- Interactive map of Mangkolemba Sub-division
- Coordinates: 26°30′N 94°26′E﻿ / ﻿26.500°N 94.433°E
- Country: India
- State: Nagaland
- Seat: Mokokchung

Government

Area
- • Total: 845 km^{2} (326 sq mi)
- • Land: 817 km^{2} (315 sq mi)
- • Water: 28 km^{2} (11 sq mi)
- Elevation: 300 m (980 ft)

Population
- • Total: 42,000
- • Density: 51/km^{2} (130/sq mi)
- Time zone: UTC+05:30 (IST)
- Postal code: 798604
- ISO 3166 code: IN-NL-MK

= Mangkolemba =

Mangkolemba is a town and sub-division of Mokokchung District in the Indian state of Nagaland. It is also the largest sub-division under the state of Nagaland. The area of this sub-division is 817 km². Coal is found in many places of this area. It covers three ranges, namely, Jangpetkong, Japukong and Tzürangkong (covering about 50 villages).

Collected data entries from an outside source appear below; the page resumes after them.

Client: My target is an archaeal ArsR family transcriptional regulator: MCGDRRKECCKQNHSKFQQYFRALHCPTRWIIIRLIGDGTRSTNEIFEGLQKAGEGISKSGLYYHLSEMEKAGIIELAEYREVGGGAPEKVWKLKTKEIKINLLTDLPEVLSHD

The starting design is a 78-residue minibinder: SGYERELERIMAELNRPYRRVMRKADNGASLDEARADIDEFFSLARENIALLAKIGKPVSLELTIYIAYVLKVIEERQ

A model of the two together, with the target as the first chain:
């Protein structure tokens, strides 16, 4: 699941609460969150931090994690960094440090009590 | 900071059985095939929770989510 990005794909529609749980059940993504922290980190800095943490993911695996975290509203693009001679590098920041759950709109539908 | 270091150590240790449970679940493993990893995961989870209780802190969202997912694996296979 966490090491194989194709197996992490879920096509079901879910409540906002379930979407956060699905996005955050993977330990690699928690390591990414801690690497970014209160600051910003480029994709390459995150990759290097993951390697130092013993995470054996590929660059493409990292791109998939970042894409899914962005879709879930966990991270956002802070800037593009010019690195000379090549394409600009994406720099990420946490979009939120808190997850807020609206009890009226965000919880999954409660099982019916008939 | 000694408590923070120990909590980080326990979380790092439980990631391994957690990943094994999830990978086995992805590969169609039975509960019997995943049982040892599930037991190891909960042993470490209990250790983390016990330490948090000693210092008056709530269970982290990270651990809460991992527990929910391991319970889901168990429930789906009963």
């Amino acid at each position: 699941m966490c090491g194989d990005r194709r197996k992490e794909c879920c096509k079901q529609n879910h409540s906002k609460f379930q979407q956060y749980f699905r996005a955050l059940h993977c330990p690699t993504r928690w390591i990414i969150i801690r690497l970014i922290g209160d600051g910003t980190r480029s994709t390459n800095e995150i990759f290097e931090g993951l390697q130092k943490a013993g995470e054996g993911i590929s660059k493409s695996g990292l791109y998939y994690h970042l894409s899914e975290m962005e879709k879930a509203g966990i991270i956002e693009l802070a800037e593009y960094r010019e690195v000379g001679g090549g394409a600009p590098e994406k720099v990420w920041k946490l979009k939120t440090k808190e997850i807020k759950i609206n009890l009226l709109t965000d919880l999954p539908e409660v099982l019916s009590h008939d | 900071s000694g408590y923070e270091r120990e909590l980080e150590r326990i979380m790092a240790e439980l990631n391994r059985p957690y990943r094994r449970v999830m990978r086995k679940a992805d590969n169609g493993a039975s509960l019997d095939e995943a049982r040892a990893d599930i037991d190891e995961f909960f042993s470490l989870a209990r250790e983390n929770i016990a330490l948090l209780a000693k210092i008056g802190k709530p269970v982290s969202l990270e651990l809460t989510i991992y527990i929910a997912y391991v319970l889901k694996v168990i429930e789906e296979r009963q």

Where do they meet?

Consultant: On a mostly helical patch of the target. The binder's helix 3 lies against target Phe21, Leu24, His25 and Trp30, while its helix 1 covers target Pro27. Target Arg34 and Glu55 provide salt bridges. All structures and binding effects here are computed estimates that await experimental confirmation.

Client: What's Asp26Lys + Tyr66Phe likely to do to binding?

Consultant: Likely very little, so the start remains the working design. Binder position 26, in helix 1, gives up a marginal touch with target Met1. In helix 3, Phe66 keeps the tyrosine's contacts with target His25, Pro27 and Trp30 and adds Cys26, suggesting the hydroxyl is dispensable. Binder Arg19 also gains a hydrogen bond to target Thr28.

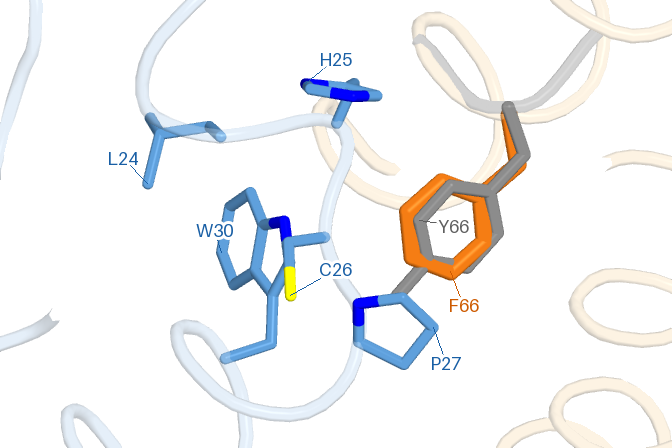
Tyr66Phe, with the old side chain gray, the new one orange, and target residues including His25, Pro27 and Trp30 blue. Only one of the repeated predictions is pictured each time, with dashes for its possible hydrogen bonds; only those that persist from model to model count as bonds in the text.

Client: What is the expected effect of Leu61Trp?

== Mangkolemba Subdivision Administrative Units ==

| 1 | Mangkolemba Subdivision (ADC Hq) |
| 2 | Alongkima Circle (EAC Hq) |
| 3 | Longchem Circle (EAC Hq) |
| 4 | Merangmen Circle (EAC Hq) |
| 5 | Tsurangkong Border Division (BM Hq) |

Because of its large size and lack of development there has been a demand for the separate district of Mangkolemba.

Mangkolemba Town

Bounded by rivers and mountains, Mangkolemba town covers an area of about 2 km². The valley is noted for its rice production. Mangkolemba town has a population of about 6000 people and it has about 1300 households. The town is the sub-divisional Headquarters of the three ranges and the administrative units.